───── SUPPLIED RECORDS

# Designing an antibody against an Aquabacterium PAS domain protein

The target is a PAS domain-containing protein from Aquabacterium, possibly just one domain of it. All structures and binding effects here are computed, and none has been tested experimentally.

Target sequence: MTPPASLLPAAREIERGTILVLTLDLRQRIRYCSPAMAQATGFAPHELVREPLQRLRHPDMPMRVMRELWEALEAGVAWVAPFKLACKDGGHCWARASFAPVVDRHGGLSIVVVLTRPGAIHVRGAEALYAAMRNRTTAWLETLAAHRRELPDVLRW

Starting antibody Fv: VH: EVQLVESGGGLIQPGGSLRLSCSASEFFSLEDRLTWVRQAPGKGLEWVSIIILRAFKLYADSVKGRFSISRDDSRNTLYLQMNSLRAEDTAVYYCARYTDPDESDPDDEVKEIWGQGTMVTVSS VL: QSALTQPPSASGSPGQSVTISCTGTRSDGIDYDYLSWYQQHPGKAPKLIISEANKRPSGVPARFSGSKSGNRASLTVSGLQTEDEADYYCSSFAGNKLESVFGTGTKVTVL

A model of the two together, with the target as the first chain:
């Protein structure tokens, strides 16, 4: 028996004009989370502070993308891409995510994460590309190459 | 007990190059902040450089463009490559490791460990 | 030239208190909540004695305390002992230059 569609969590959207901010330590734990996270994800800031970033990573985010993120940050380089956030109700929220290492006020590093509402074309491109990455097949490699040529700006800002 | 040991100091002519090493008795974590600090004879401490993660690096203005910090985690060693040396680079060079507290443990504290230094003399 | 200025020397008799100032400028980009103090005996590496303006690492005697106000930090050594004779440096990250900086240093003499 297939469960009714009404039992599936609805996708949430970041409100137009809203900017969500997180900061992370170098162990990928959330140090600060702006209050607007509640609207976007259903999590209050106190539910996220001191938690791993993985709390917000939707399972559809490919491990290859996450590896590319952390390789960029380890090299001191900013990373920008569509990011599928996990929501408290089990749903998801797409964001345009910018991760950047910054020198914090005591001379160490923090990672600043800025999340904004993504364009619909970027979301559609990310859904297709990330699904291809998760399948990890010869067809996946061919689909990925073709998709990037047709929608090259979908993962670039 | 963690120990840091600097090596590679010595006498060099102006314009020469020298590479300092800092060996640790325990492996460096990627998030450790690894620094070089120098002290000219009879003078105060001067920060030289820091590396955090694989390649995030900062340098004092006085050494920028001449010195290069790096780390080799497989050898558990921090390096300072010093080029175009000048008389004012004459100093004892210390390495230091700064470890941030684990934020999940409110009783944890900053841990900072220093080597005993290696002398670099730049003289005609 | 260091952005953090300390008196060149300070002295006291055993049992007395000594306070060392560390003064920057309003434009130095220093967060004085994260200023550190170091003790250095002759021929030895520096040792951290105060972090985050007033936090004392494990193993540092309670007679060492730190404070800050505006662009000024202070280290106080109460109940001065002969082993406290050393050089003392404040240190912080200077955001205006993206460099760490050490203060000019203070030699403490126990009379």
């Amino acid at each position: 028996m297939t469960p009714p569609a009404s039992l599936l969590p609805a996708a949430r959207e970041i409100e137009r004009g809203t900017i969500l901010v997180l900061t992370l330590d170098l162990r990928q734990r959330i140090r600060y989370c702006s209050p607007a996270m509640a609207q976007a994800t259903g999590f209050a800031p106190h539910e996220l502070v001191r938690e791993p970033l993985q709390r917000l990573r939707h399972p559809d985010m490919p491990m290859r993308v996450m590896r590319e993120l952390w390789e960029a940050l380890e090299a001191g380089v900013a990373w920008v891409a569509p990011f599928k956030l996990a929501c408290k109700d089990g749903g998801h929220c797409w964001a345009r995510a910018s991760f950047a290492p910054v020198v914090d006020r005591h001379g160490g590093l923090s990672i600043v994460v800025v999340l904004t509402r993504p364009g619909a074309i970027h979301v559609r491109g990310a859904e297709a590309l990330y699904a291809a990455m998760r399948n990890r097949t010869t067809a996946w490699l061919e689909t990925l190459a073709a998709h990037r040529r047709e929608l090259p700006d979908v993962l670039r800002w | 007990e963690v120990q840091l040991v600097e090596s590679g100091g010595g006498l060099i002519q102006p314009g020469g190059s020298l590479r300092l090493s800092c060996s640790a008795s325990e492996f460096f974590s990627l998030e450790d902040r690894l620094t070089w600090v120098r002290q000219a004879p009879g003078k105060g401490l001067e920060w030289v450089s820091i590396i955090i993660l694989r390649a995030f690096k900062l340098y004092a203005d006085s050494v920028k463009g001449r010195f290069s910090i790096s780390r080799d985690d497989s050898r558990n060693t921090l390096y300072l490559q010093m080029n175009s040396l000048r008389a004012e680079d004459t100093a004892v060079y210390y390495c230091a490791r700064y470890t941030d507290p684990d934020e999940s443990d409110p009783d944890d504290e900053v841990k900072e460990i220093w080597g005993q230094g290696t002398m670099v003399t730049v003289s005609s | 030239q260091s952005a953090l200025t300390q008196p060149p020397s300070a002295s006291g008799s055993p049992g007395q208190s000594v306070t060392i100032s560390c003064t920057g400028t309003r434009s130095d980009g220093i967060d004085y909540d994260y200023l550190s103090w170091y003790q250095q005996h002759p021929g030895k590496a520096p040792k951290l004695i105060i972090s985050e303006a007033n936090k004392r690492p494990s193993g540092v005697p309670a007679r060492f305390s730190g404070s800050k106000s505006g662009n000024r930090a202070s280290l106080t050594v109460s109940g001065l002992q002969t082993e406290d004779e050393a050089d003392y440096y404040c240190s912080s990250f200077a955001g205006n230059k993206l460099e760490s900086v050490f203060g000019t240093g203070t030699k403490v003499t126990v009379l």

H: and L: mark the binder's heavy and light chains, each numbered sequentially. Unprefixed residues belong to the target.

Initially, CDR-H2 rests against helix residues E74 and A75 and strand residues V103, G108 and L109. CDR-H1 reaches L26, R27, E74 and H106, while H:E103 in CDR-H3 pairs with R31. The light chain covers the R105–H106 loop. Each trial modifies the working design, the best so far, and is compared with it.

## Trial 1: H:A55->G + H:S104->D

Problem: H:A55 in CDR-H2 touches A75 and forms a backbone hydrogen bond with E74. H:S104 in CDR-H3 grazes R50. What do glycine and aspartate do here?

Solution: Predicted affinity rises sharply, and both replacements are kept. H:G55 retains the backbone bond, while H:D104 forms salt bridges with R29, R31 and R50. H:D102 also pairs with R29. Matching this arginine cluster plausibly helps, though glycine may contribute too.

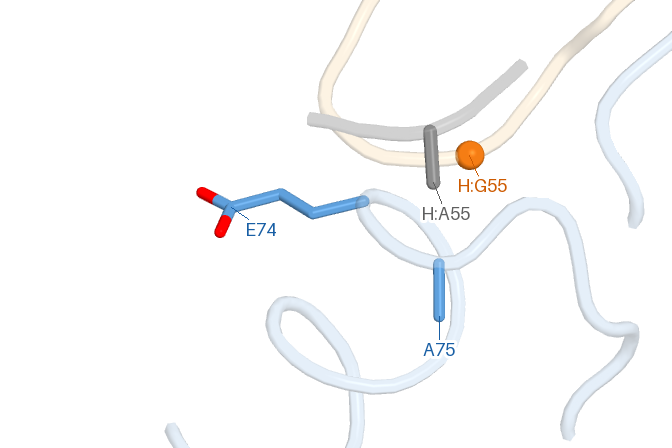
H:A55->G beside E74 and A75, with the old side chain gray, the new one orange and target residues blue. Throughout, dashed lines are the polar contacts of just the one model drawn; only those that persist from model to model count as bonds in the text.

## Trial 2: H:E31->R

──────────

EXERCISE OBJECTIVE = In your copy, include no pictures, but reproduce all records exactly.

EXERCISE OUTPUT =
# Designing an antibody against an Aquabacterium PAS domain protein

The target is a PAS domain-containing protein from Aquabacterium, possibly just one domain of it. All structures and binding effects here are computed, and none has been tested experimentally.

Target sequence: MTPPASLLPAAREIERGTILVLTLDLRQRIRYCSPAMAQATGFAPHELVREPLQRLRHPDMPMRVMRELWEALEAGVAWVAPFKLACKDGGHCWARASFAPVVDRHGGLSIVVVLTRPGAIHVRGAEALYAAMRNRTTAWLETLAAHRRELPDVLRW

Starting antibody Fv: VH: EVQLVESGGGLIQPGGSLRLSCSASEFFSLEDRLTWVRQAPGKGLEWVSIIILRAFKLYADSVKGRFSISRDDSRNTLYLQMNSLRAEDTAVYYCARYTDPDESDPDDEVKEIWGQGTMVTVSS VL: QSALTQPPSASGSPGQSVTISCTGTRSDGIDYDYLSWYQQHPGKAPKLIISEANKRPSGVPARFSGSKSGNRASLTVSGLQTEDEADYYCSSFAGNKLESVFGTGTKVTVL

A model of the two together, with the target as the first chain:
């Protein structure tokens, strides 16, 4: 028996004009989370502070993308891409995510994460590309190459 | 007990190059902040450089463009490559490791460990 | 030239208190909540004695305390002992230059 569609969590959207901010330590734990996270994800800031970033990573985010993120940050380089956030109700929220290492006020590093509402074309491109990455097949490699040529700006800002 | 040991100091002519090493008795974590600090004879401490993660690096203005910090985690060693040396680079060079507290443990504290230094003399 | 200025020397008799100032400028980009103090005996590496303006690492005697106000930090050594004779440096990250900086240093003499 297939469960009714009404039992599936609805996708949430970041409100137009809203900017969500997180900061992370170098162990990928959330140090600060702006209050607007509640609207976007259903999590209050106190539910996220001191938690791993993985709390917000939707399972559809490919491990290859996450590896590319952390390789960029380890090299001191900013990373920008569509990011599928996990929501408290089990749903998801797409964001345009910018991760950047910054020198914090005591001379160490923090990672600043800025999340904004993504364009619909970027979301559609990310859904297709990330699904291809998760399948990890010869067809996946061919689909990925073709998709990037047709929608090259979908993962670039 | 963690120990840091600097090596590679010595006498060099102006314009020469020298590479300092800092060996640790325990492996460096990627998030450790690894620094070089120098002290000219009879003078105060001067920060030289820091590396955090694989390649995030900062340098004092006085050494920028001449010195290069790096780390080799497989050898558990921090390096300072010093080029175009000048008389004012004459100093004892210390390495230091700064470890941030684990934020999940409110009783944890900053841990900072220093080597005993290696002398670099730049003289005609 | 260091952005953090300390008196060149300070002295006291055993049992007395000594306070060392560390003064920057309003434009130095220093967060004085994260200023550190170091003790250095002759021929030895520096040792951290105060972090985050007033936090004392494990193993540092309670007679060492730190404070800050505006662009000024202070280290106080109460109940001065002969082993406290050393050089003392404040240190912080200077955001205006993206460099760490050490203060000019203070030699403490126990009379």
């Amino acid at each position: 028996m297939t469960p009714p569609a009404s039992l599936l969590p609805a996708a949430r959207e970041i409100e137009r004009g809203t900017i969500l901010v997180l900061t992370l330590d170098l162990r990928q734990r959330i140090r600060y989370c702006s209050p607007a996270m509640a609207q976007a994800t259903g999590f209050a800031p106190h539910e996220l502070v001191r938690e791993p970033l993985q709390r917000l990573r939707h399972p559809d985010m490919p491990m290859r993308v996450m590896r590319e993120l952390w390789e960029a940050l380890e090299a001191g380089v900013a990373w920008v891409a569509p990011f599928k956030l996990a929501c408290k109700d089990g749903g998801h929220c797409w964001a345009r995510a910018s991760f950047a290492p910054v020198v914090d006020r005591h001379g160490g590093l923090s990672i600043v994460v800025v999340l904004t509402r993504p364009g619909a074309i970027h979301v559609r491109g990310a859904e297709a590309l990330y699904a291809a990455m998760r399948n990890r097949t010869t067809a996946w490699l061919e689909t990925l190459a073709a998709h990037r040529r047709e929608l090259p700006d979908v993962l670039r800002w | 007990e963690v120990q840091l040991v600097e090596s590679g100091g010595g006498l060099i002519q102006p314009g020469g190059s020298l590479r300092l090493s800092c060996s640790a008795s325990e492996f460096f974590s990627l998030e450790d902040r690894l620094t070089w600090v120098r002290q000219a004879p009879g003078k105060g401490l001067e920060w030289v450089s820091i590396i955090i993660l694989r390649a995030f690096k900062l340098y004092a203005d006085s050494v920028k463009g001449r010195f290069s910090i790096s780390r080799d985690d497989s050898r558990n060693t921090l390096y300072l490559q010093m080029n175009s040396l000048r008389a004012e680079d004459t100093a004892v060079y210390y390495c230091a490791r700064y470890t941030d507290p684990d934020e999940s443990d409110p009783d944890d504290e900053v841990k900072e460990i220093w080597g005993q230094g290696t002398m670099v003399t730049v003289s005609s | 030239q260091s952005a953090l200025t300390q008196p060149p020397s300070a002295s006291g008799s055993p049992g007395q208190s000594v306070t060392i100032s560390c003064t920057g400028t309003r434009s130095d980009g220093i967060d004085y909540d994260y200023l550190s103090w170091y003790q250095q005996h002759p021929g030895k590496a520096p040792k951290l004695i105060i972090s985050e303006a007033n936090k004392r690492p494990s193993g540092v005697p309670a007679r060492f305390s730190g404070s800050k106000s505006g662009n000024r930090a202070s280290l106080t050594v109460s109940g001065l002992q002969t082993e406290d004779e050393a050089d003392y440096y404040c240190s912080s990250f200077a955001g205006n230059k993206l460099e760490s900086v050490f203060g000019t240093g203070t030699k403490v003499t126990v009379l």

H: and L: mark the binder's heavy and light chains, each numbered sequentially. Unprefixed residues belong to the target.

Initially, CDR-H2 rests against helix residues E74 and A75 and strand residues V103, G108 and L109. CDR-H1 reaches L26, R27, E74 and H106, while H:E103 in CDR-H3 pairs with R31. The light chain covers the R105–H106 loop. Each trial modifies the working design, the best so far, and is compared with it.

## Trial 1: H:A55->G + H:S104->D

Problem: H:A55 in CDR-H2 touches A75 and forms a backbone hydrogen bond with E74. H:S104 in CDR-H3 grazes R50. What do glycine and aspartate do here?

Solution: Predicted affinity rises sharply, and both replacements are kept. H:G55 retains the backbone bond, while H:D104 forms salt bridges with R29, R31 and R50. H:D102 also pairs with R29. Matching this arginine cluster plausibly helps, though glycine may contribute too.

H:A55->G beside E74 and A75, with the old side chain gray, the new one orange and target residues blue. Throughout, dashed lines are the polar contacts of just the one model drawn; only those that persist from model to model count as bonds in the text.

## Trial 2: H:E31->R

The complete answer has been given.